Я вернулся к Антону Павловичу. Прохожие, поспешавшие Камергерским на Тверскую, от моих вопросов о театре с птицей шарахались как от подвохов и искушений, принимая меня либо за цыганку с социальными услугами, либо за ростовского лохотронщика, либо за ловца душ из секты Афанасия Минусинского.
«Ба! Но здесь нет Мельникова! - сообразил, наконец, я. - Мельникова-то нет!»
Если бы случилось нечто существенное в жизни Москвы и уж тем более России, здесь непременно должен был бы присутствовать Александр Михайлович Мельников. И не один, а со съемочной группой. И уж, конечно, уместными были бы взволнованные разъяснения очевидца водилы-бомбилы Васька Фонарева. Но увы, и Васек не посчитал нужным явиться к месту пропажи.
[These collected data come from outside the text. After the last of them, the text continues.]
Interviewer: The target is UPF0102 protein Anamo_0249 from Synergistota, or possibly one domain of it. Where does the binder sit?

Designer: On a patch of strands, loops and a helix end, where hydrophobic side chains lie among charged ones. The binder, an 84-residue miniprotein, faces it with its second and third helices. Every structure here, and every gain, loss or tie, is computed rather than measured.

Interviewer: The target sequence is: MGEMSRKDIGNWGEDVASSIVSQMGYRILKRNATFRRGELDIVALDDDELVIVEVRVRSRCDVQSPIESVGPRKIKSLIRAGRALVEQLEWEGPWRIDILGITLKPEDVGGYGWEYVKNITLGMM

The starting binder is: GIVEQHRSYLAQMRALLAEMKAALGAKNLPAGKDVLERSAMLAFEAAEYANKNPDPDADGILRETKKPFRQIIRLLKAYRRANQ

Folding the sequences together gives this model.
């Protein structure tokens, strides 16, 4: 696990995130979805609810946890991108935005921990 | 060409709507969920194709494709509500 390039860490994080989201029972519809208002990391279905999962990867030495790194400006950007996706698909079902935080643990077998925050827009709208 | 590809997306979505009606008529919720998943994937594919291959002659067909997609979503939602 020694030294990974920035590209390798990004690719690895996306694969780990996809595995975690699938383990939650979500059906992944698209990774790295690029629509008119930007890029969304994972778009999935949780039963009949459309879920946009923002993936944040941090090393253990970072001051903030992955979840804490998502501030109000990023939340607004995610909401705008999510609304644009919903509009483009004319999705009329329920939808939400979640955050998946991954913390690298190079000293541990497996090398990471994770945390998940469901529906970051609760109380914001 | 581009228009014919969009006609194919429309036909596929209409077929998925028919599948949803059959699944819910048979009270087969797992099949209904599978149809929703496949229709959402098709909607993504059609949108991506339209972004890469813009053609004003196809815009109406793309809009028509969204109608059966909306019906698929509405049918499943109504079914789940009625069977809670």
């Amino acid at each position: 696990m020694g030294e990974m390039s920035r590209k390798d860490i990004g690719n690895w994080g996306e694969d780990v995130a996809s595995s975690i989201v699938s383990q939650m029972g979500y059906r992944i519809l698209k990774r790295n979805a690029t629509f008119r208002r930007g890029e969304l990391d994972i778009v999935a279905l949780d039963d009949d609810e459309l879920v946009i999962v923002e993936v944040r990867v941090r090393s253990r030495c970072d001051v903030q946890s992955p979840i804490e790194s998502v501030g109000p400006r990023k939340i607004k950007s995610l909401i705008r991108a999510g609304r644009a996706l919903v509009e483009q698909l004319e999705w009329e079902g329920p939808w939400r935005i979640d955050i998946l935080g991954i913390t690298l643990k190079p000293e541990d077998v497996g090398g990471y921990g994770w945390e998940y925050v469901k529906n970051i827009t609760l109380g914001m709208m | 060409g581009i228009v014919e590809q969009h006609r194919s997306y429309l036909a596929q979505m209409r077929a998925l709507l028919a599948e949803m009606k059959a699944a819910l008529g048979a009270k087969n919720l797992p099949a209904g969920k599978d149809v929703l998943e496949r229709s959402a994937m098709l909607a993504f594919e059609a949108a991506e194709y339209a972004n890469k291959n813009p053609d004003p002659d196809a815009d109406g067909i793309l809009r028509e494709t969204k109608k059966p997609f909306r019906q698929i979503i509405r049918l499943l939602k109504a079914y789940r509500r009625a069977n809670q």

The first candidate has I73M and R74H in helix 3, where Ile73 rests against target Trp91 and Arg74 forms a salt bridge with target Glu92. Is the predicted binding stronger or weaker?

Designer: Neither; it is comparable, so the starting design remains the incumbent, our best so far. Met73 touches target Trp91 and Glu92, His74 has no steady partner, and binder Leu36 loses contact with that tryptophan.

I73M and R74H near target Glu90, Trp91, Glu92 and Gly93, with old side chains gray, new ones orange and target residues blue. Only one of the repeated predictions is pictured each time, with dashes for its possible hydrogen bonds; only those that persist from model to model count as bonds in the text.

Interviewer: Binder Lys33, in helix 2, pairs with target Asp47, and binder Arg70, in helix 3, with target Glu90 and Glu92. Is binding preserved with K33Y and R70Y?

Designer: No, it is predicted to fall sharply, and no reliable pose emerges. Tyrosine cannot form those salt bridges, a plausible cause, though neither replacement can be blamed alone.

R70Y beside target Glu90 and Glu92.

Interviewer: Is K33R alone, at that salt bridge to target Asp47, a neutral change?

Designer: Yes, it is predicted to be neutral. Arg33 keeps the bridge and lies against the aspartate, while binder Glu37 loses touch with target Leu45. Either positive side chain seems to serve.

Стало быть, ничего существенного не случилось.
Следовало возвращаться домой.
А мимо меня проходил озабоченный заведующий звукоцехом театра Олег Разносов (опять же знакомый мне по закусочной).
– Олег! - окликнул я его. - Как же это? Что же это?
– Что это? - остановился звукоинженер.
– Вот это. Стояло. А теперь не стоит. И ведь был репертуар…
– А-а-а, это-то… - звукоинженер махнул рукой, поморщился, давая понять, что «это-то» - сущая пустяковина, визуальный обман. - Уткин у меня запил… Беда…
И звукоинженер в печали пошагал к Кузнецкому Мосту. Уткин служил у него ассистентом.
Дома я смог усидеть до половины седьмого. Утром на тумбе вблизи Антона Павловича я разглядел афишу вечернего спектакля. И слов об отмене спектакля не было.
Без пятнадцати семь народ в Камергерском гудел. И народ этот явно состоял из зрителей. Из таких, кто уже заплатил и кого обязаны были развлечь со сцены и удовлетворить в буфетах. Парадные двери впускали в зал главный, а те, что под «Волной» Голубкиной, в зал малый. На секунду, при подходе к театру мне приблажнилось, что восстал в переулке, вернулся из отбытия в никуда лишь шехтелевский фасад, а за ним - пустота. Но блажь я отогнал. Люди входившие в театр, и джентльмены, и дамы, были из ушлых, из тех, что не допустят ущербов в своих коммерциях, а здесь, уж точно, не позволят обморочить себя какими-либо видеообманами и не шагнут - за свои же деньги - в пустоту.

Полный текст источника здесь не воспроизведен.